▶ TASK DATA:
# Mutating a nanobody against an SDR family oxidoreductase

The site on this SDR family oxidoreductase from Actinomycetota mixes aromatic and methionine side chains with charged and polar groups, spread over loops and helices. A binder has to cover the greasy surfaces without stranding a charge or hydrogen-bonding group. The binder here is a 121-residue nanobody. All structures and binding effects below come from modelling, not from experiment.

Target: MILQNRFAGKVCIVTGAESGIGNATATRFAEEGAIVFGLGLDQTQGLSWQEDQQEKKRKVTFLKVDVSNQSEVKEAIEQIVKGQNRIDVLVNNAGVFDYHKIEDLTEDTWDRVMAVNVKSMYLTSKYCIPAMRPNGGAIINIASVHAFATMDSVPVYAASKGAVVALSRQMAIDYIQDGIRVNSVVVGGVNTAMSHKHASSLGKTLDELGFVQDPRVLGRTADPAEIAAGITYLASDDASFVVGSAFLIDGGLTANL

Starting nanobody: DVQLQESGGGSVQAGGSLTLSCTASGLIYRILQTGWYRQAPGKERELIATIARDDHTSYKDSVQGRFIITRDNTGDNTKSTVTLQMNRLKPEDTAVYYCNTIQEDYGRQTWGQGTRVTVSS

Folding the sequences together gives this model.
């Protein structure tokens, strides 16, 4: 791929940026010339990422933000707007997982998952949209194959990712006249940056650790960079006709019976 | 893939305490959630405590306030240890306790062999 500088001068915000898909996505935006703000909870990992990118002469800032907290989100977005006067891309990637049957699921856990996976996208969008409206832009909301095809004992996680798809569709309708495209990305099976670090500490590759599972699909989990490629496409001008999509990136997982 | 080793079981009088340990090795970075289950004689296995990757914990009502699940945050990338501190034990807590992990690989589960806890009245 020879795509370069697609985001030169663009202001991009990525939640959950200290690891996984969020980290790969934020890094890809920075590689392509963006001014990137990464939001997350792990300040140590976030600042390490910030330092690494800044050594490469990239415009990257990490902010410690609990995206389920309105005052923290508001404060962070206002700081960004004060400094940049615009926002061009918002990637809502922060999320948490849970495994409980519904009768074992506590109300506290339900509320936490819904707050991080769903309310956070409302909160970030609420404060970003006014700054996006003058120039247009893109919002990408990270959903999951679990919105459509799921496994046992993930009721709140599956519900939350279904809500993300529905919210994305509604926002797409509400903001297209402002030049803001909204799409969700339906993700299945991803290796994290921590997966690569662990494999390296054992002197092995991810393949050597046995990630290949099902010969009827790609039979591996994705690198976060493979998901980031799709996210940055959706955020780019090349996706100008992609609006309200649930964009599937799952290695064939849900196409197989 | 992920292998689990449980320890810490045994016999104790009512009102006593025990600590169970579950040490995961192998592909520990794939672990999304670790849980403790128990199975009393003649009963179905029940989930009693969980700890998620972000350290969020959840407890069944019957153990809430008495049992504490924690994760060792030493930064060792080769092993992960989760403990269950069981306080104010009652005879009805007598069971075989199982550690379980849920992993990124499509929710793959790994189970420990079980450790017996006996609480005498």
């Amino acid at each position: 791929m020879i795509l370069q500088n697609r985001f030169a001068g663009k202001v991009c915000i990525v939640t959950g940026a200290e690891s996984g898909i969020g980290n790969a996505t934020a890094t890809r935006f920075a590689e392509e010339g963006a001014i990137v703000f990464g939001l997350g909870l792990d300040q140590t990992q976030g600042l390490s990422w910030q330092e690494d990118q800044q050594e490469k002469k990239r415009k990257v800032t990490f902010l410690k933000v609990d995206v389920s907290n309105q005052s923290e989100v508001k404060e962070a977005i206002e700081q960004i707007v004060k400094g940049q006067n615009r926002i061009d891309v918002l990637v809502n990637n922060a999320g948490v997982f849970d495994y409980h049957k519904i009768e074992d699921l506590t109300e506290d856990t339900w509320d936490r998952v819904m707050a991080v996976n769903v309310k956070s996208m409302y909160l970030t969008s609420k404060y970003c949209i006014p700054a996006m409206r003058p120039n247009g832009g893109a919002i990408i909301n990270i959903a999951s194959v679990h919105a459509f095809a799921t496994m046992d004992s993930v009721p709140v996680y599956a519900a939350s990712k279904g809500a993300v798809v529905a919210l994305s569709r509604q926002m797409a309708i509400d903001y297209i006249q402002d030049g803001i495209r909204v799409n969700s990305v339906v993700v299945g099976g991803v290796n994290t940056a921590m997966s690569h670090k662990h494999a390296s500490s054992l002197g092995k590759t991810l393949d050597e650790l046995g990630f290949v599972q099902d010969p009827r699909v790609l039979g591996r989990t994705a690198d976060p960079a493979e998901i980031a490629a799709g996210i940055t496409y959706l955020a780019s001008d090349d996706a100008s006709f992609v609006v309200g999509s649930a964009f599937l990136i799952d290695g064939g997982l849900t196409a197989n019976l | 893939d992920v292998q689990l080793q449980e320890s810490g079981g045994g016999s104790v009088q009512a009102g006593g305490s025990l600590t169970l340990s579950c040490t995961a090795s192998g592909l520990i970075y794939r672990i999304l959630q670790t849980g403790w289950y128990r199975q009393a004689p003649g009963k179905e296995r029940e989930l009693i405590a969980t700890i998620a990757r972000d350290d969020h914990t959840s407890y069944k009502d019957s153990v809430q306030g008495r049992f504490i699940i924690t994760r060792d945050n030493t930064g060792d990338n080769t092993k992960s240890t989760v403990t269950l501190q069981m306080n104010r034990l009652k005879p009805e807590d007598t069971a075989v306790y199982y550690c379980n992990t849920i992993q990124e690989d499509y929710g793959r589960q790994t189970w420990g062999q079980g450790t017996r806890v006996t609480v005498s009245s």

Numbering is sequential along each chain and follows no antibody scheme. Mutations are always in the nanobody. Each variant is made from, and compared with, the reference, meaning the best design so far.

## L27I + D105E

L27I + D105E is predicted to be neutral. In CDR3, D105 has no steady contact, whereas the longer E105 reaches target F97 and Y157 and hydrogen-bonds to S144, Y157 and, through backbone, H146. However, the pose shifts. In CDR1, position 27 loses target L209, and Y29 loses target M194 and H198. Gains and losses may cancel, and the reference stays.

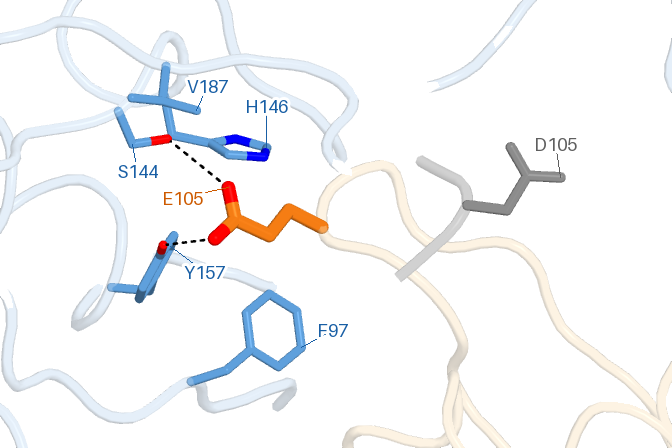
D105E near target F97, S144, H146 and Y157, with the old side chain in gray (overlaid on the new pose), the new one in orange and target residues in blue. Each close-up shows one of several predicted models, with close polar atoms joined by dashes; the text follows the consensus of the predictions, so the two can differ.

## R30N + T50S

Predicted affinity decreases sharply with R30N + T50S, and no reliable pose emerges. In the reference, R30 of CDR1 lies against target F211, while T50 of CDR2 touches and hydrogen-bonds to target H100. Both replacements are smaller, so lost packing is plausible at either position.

▶ PROBLEM TO WORK ON: Starting with the line that contains "## R30N + T50S", restate every line up to and including the last one above, exactly.

▶ ANSWER SECTION:
## R30N + T50S

Predicted affinity decreases sharply with R30N + T50S, and no reliable pose emerges. In the reference, R30 of CDR1 lies against target F211, while T50 of CDR2 touches and hydrogen-bonds to target H100. Both replacements are smaller, so lost packing is plausible at either position.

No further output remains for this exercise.